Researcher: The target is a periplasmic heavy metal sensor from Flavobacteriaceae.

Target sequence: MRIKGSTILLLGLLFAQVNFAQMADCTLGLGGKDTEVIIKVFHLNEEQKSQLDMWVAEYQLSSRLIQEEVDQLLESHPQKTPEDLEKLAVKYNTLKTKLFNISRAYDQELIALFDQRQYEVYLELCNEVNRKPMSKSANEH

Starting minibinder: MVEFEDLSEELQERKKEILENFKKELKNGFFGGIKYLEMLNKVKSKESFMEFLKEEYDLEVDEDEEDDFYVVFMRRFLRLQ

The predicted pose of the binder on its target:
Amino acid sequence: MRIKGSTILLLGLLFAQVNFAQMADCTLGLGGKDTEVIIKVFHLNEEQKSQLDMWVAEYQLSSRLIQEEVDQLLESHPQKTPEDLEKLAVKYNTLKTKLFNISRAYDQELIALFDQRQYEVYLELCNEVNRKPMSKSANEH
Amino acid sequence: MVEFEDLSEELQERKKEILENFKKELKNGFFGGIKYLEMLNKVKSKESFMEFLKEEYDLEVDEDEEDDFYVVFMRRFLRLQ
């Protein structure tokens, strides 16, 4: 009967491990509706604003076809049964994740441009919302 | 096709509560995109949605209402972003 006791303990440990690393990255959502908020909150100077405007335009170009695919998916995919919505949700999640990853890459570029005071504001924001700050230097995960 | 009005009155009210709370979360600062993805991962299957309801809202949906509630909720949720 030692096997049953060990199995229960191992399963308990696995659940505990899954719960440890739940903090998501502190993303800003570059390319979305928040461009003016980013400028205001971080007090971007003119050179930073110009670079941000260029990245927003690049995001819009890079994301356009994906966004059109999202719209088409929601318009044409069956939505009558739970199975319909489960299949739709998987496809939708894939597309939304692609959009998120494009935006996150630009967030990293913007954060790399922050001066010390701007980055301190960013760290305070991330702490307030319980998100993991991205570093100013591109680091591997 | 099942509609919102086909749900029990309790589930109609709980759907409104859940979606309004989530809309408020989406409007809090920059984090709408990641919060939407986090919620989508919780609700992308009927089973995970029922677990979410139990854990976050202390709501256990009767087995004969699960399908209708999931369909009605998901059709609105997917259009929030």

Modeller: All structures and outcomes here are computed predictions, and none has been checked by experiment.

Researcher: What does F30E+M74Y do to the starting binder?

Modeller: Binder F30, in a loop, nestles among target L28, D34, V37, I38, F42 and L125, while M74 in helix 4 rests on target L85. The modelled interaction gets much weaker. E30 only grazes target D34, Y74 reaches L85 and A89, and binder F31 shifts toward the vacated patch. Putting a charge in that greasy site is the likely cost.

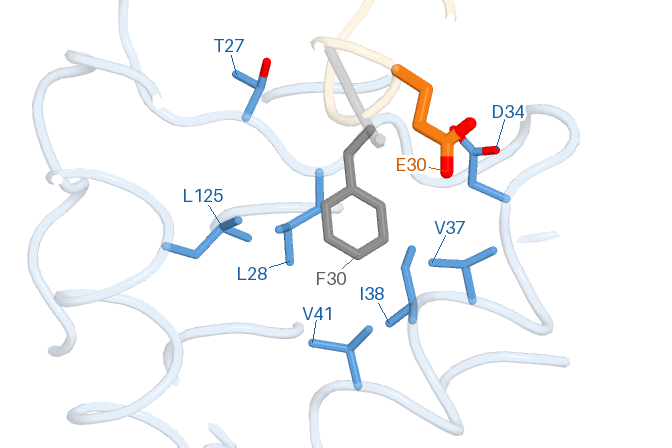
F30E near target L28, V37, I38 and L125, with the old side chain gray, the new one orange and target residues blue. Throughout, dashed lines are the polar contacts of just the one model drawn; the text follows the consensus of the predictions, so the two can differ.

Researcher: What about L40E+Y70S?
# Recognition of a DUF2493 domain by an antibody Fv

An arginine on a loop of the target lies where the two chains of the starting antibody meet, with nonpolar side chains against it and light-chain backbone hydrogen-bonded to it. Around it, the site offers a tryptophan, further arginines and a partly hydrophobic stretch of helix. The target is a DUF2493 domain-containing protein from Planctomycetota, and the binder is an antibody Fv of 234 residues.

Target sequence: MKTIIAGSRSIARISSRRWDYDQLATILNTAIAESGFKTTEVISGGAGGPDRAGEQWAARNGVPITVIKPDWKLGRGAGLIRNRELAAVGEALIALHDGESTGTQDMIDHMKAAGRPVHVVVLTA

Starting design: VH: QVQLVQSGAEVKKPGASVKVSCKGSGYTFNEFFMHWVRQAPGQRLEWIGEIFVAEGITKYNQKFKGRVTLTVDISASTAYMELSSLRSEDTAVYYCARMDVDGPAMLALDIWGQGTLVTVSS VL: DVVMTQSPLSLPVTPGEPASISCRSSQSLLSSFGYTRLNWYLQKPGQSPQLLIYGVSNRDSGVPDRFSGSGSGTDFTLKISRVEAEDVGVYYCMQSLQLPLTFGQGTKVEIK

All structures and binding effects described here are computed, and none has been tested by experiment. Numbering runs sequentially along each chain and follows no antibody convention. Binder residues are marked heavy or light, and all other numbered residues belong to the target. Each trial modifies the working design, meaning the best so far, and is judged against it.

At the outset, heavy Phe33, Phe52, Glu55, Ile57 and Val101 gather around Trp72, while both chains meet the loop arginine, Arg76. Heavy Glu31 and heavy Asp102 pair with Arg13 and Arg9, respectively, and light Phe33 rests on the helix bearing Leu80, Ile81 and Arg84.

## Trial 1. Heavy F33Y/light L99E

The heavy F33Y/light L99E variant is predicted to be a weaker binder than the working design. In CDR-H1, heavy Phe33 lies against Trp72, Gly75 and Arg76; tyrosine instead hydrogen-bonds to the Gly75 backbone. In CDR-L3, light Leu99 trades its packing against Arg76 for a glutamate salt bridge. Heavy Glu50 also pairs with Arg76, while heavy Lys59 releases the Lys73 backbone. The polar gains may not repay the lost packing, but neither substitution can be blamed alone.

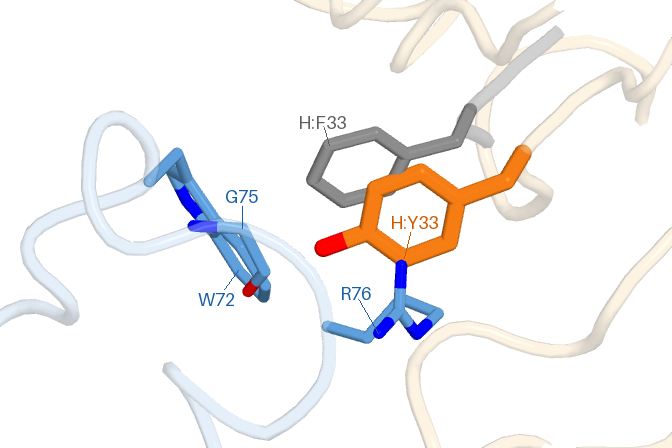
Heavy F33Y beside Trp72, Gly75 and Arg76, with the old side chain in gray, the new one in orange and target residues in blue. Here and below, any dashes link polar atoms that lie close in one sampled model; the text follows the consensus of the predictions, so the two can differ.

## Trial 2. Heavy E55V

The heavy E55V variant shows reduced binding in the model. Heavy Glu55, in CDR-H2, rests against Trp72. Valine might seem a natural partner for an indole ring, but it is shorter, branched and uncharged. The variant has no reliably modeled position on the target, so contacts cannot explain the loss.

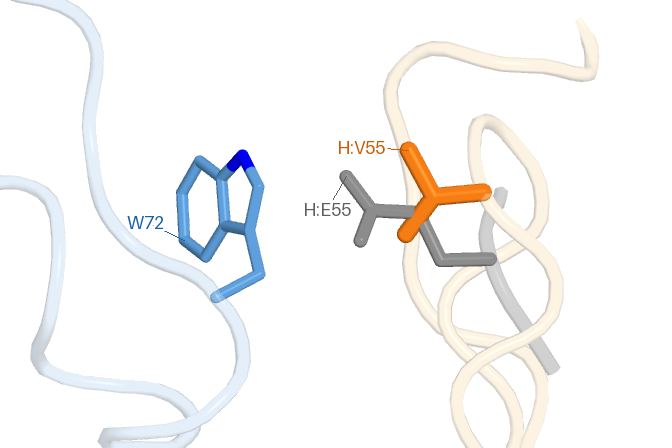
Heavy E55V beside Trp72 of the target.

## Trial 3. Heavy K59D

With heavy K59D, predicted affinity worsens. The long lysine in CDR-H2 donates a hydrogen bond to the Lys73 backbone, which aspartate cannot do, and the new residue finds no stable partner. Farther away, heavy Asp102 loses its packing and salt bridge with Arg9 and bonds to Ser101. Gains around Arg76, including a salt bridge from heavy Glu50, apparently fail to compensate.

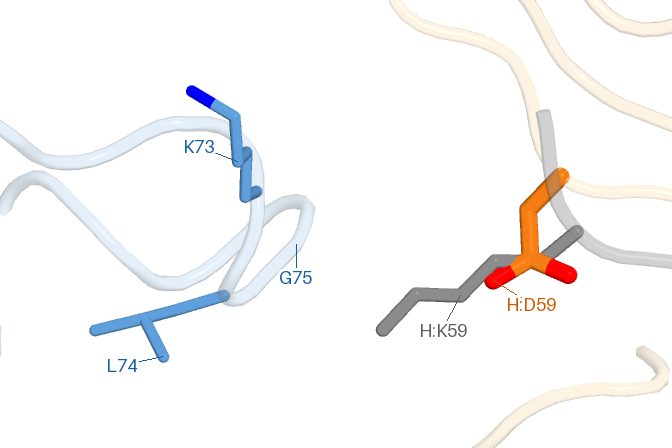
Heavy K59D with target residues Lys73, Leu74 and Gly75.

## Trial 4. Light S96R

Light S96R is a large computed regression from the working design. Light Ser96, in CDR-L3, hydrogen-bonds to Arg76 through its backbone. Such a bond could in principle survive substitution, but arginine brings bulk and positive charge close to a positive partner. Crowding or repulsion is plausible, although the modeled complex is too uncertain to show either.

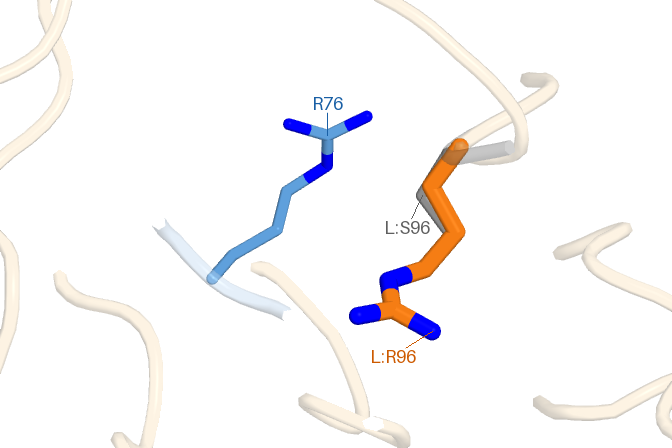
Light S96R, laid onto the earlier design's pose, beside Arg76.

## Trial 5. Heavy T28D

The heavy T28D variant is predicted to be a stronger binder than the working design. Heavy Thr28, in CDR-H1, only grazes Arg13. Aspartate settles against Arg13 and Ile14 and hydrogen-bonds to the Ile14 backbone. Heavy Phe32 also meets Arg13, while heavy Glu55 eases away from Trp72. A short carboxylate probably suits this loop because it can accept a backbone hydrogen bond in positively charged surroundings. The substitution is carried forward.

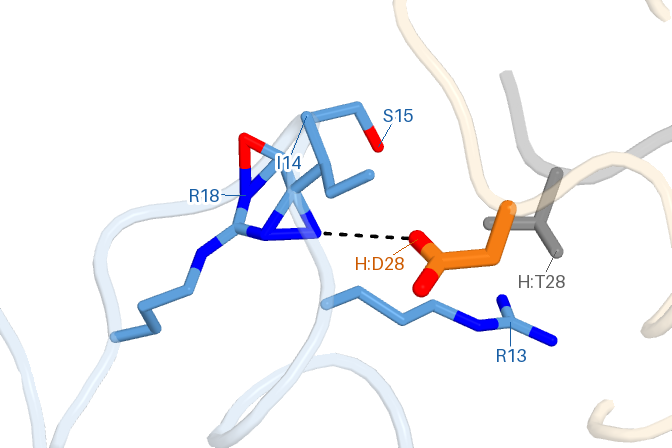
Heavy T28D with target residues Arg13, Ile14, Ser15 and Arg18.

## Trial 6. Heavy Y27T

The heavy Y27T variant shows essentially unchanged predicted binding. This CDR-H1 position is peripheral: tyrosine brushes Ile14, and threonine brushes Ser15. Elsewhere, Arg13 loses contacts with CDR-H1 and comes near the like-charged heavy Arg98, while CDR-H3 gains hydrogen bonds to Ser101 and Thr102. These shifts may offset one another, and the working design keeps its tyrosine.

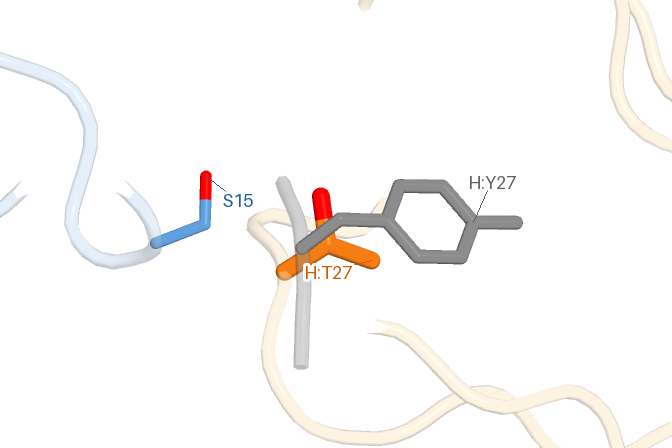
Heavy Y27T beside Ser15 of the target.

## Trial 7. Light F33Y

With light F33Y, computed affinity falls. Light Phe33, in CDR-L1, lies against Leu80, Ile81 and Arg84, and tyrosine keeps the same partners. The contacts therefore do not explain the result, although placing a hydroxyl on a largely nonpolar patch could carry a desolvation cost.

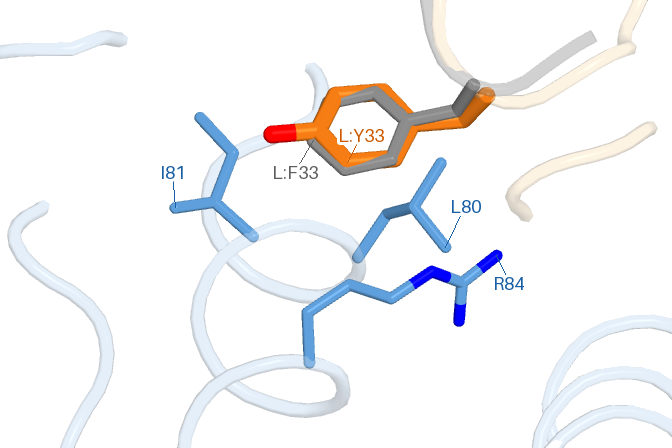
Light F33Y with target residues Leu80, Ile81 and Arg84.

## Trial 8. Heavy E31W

————

**Task prompt**: All the records above must be retyped exactly, except for their pictures.

**Solution for this task**:
Researcher: The target is a periplasmic heavy metal sensor from Flavobacteriaceae.

Target sequence: MRIKGSTILLLGLLFAQVNFAQMADCTLGLGGKDTEVIIKVFHLNEEQKSQLDMWVAEYQLSSRLIQEEVDQLLESHPQKTPEDLEKLAVKYNTLKTKLFNISRAYDQELIALFDQRQYEVYLELCNEVNRKPMSKSANEH

Starting minibinder: MVEFEDLSEELQERKKEILENFKKELKNGFFGGIKYLEMLNKVKSKESFMEFLKEEYDLEVDEDEEDDFYVVFMRRFLRLQ

The predicted pose of the binder on its target:
Amino acid sequence: MRIKGSTILLLGLLFAQVNFAQMADCTLGLGGKDTEVIIKVFHLNEEQKSQLDMWVAEYQLSSRLIQEEVDQLLESHPQKTPEDLEKLAVKYNTLKTKLFNISRAYDQELIALFDQRQYEVYLELCNEVNRKPMSKSANEH
Amino acid sequence: MVEFEDLSEELQERKKEILENFKKELKNGFFGGIKYLEMLNKVKSKESFMEFLKEEYDLEVDEDEEDDFYVVFMRRFLRLQ
């Protein structure tokens, strides 16, 4: 009967491990509706604003076809049964994740441009919302 | 096709509560995109949605209402972003 006791303990440990690393990255959502908020909150100077405007335009170009695919998916995919919505949700999640990853890459570029005071504001924001700050230097995960 | 009005009155009210709370979360600062993805991962299957309801809202949906509630909720949720 030692096997049953060990199995229960191992399963308990696995659940505990899954719960440890739940903090998501502190993303800003570059390319979305928040461009003016980013400028205001971080007090971007003119050179930073110009670079941000260029990245927003690049995001819009890079994301356009994906966004059109999202719209088409929601318009044409069956939505009558739970199975319909489960299949739709998987496809939708894939597309939304692609959009998120494009935006996150630009967030990293913007954060790399922050001066010390701007980055301190960013760290305070991330702490307030319980998100993991991205570093100013591109680091591997 | 099942509609919102086909749900029990309790589930109609709980759907409104859940979606309004989530809309408020989406409007809090920059984090709408990641919060939407986090919620989508919780609700992308009927089973995970029922677990979410139990854990976050202390709501256990009767087995004969699960399908209708999931369909009605998901059709609105997917259009929030």

Modeller: All structures and outcomes here are computed predictions, and none has been checked by experiment.

Researcher: What does F30E+M74Y do to the starting binder?

Modeller: Binder F30, in a loop, nestles among target L28, D34, V37, I38, F42 and L125, while M74 in helix 4 rests on target L85. The modelled interaction gets much weaker. E30 only grazes target D34, Y74 reaches L85 and A89, and binder F31 shifts toward the vacated patch. Putting a charge in that greasy site is the likely cost.

F30E near target L28, V37, I38 and L125, with the old side chain gray, the new one orange and target residues blue. Throughout, dashed lines are the polar contacts of just the one model drawn; the text follows the consensus of the predictions, so the two can differ.

Researcher: What about L40E+Y70S?
# Recognition of a DUF2493 domain by an antibody Fv

An arginine on a loop of the target lies where the two chains of the starting antibody meet, with nonpolar side chains against it and light-chain backbone hydrogen-bonded to it. Around it, the site offers a tryptophan, further arginines and a partly hydrophobic stretch of helix. The target is a DUF2493 domain-containing protein from Planctomycetota, and the binder is an antibody Fv of 234 residues.

Target sequence: MKTIIAGSRSIARISSRRWDYDQLATILNTAIAESGFKTTEVISGGAGGPDRAGEQWAARNGVPITVIKPDWKLGRGAGLIRNRELAAVGEALIALHDGESTGTQDMIDHMKAAGRPVHVVVLTA

Starting design: VH: QVQLVQSGAEVKKPGASVKVSCKGSGYTFNEFFMHWVRQAPGQRLEWIGEIFVAEGITKYNQKFKGRVTLTVDISASTAYMELSSLRSEDTAVYYCARMDVDGPAMLALDIWGQGTLVTVSS VL: DVVMTQSPLSLPVTPGEPASISCRSSQSLLSSFGYTRLNWYLQKPGQSPQLLIYGVSNRDSGVPDRFSGSGSGTDFTLKISRVEAEDVGVYYCMQSLQLPLTFGQGTKVEIK

All structures and binding effects described here are computed, and none has been tested by experiment. Numbering runs sequentially along each chain and follows no antibody convention. Binder residues are marked heavy or light, and all other numbered residues belong to the target. Each trial modifies the working design, meaning the best so far, and is judged against it.

At the outset, heavy Phe33, Phe52, Glu55, Ile57 and Val101 gather around Trp72, while both chains meet the loop arginine, Arg76. Heavy Glu31 and heavy Asp102 pair with Arg13 and Arg9, respectively, and light Phe33 rests on the helix bearing Leu80, Ile81 and Arg84.

## Trial 1. Heavy F33Y/light L99E

The heavy F33Y/light L99E variant is predicted to be a weaker binder than the working design. In CDR-H1, heavy Phe33 lies against Trp72, Gly75 and Arg76; tyrosine instead hydrogen-bonds to the Gly75 backbone. In CDR-L3, light Leu99 trades its packing against Arg76 for a glutamate salt bridge. Heavy Glu50 also pairs with Arg76, while heavy Lys59 releases the Lys73 backbone. The polar gains may not repay the lost packing, but neither substitution can be blamed alone.

Heavy F33Y beside Trp72, Gly75 and Arg76, with the old side chain in gray, the new one in orange and target residues in blue. Here and below, any dashes link polar atoms that lie close in one sampled model; the text follows the consensus of the predictions, so the two can differ.

## Trial 2. Heavy E55V

The heavy E55V variant shows reduced binding in the model. Heavy Glu55, in CDR-H2, rests against Trp72. Valine might seem a natural partner for an indole ring, but it is shorter, branched and uncharged. The variant has no reliably modeled position on the target, so contacts cannot explain the loss.

Heavy E55V beside Trp72 of the target.

## Trial 3. Heavy K59D

With heavy K59D, predicted affinity worsens. The long lysine in CDR-H2 donates a hydrogen bond to the Lys73 backbone, which aspartate cannot do, and the new residue finds no stable partner. Farther away, heavy Asp102 loses its packing and salt bridge with Arg9 and bonds to Ser101. Gains around Arg76, including a salt bridge from heavy Glu50, apparently fail to compensate.

Heavy K59D with target residues Lys73, Leu74 and Gly75.

## Trial 4. Light S96R

Light S96R is a large computed regression from the working design. Light Ser96, in CDR-L3, hydrogen-bonds to Arg76 through its backbone. Such a bond could in principle survive substitution, but arginine brings bulk and positive charge close to a positive partner. Crowding or repulsion is plausible, although the modeled complex is too uncertain to show either.

Light S96R, laid onto the earlier design's pose, beside Arg76.

## Trial 5. Heavy T28D

The heavy T28D variant is predicted to be a stronger binder than the working design. Heavy Thr28, in CDR-H1, only grazes Arg13. Aspartate settles against Arg13 and Ile14 and hydrogen-bonds to the Ile14 backbone. Heavy Phe32 also meets Arg13, while heavy Glu55 eases away from Trp72. A short carboxylate probably suits this loop because it can accept a backbone hydrogen bond in positively charged surroundings. The substitution is carried forward.

Heavy T28D with target residues Arg13, Ile14, Ser15 and Arg18.

## Trial 6. Heavy Y27T

The heavy Y27T variant shows essentially unchanged predicted binding. This CDR-H1 position is peripheral: tyrosine brushes Ile14, and threonine brushes Ser15. Elsewhere, Arg13 loses contacts with CDR-H1 and comes near the like-charged heavy Arg98, while CDR-H3 gains hydrogen bonds to Ser101 and Thr102. These shifts may offset one another, and the working design keeps its tyrosine.

Heavy Y27T beside Ser15 of the target.

## Trial 7. Light F33Y

With light F33Y, computed affinity falls. Light Phe33, in CDR-L1, lies against Leu80, Ile81 and Arg84, and tyrosine keeps the same partners. The contacts therefore do not explain the result, although placing a hydroxyl on a largely nonpolar patch could carry a desolvation cost.

Light F33Y with target residues Leu80, Ile81 and Arg84.

## Trial 8. Heavy E31W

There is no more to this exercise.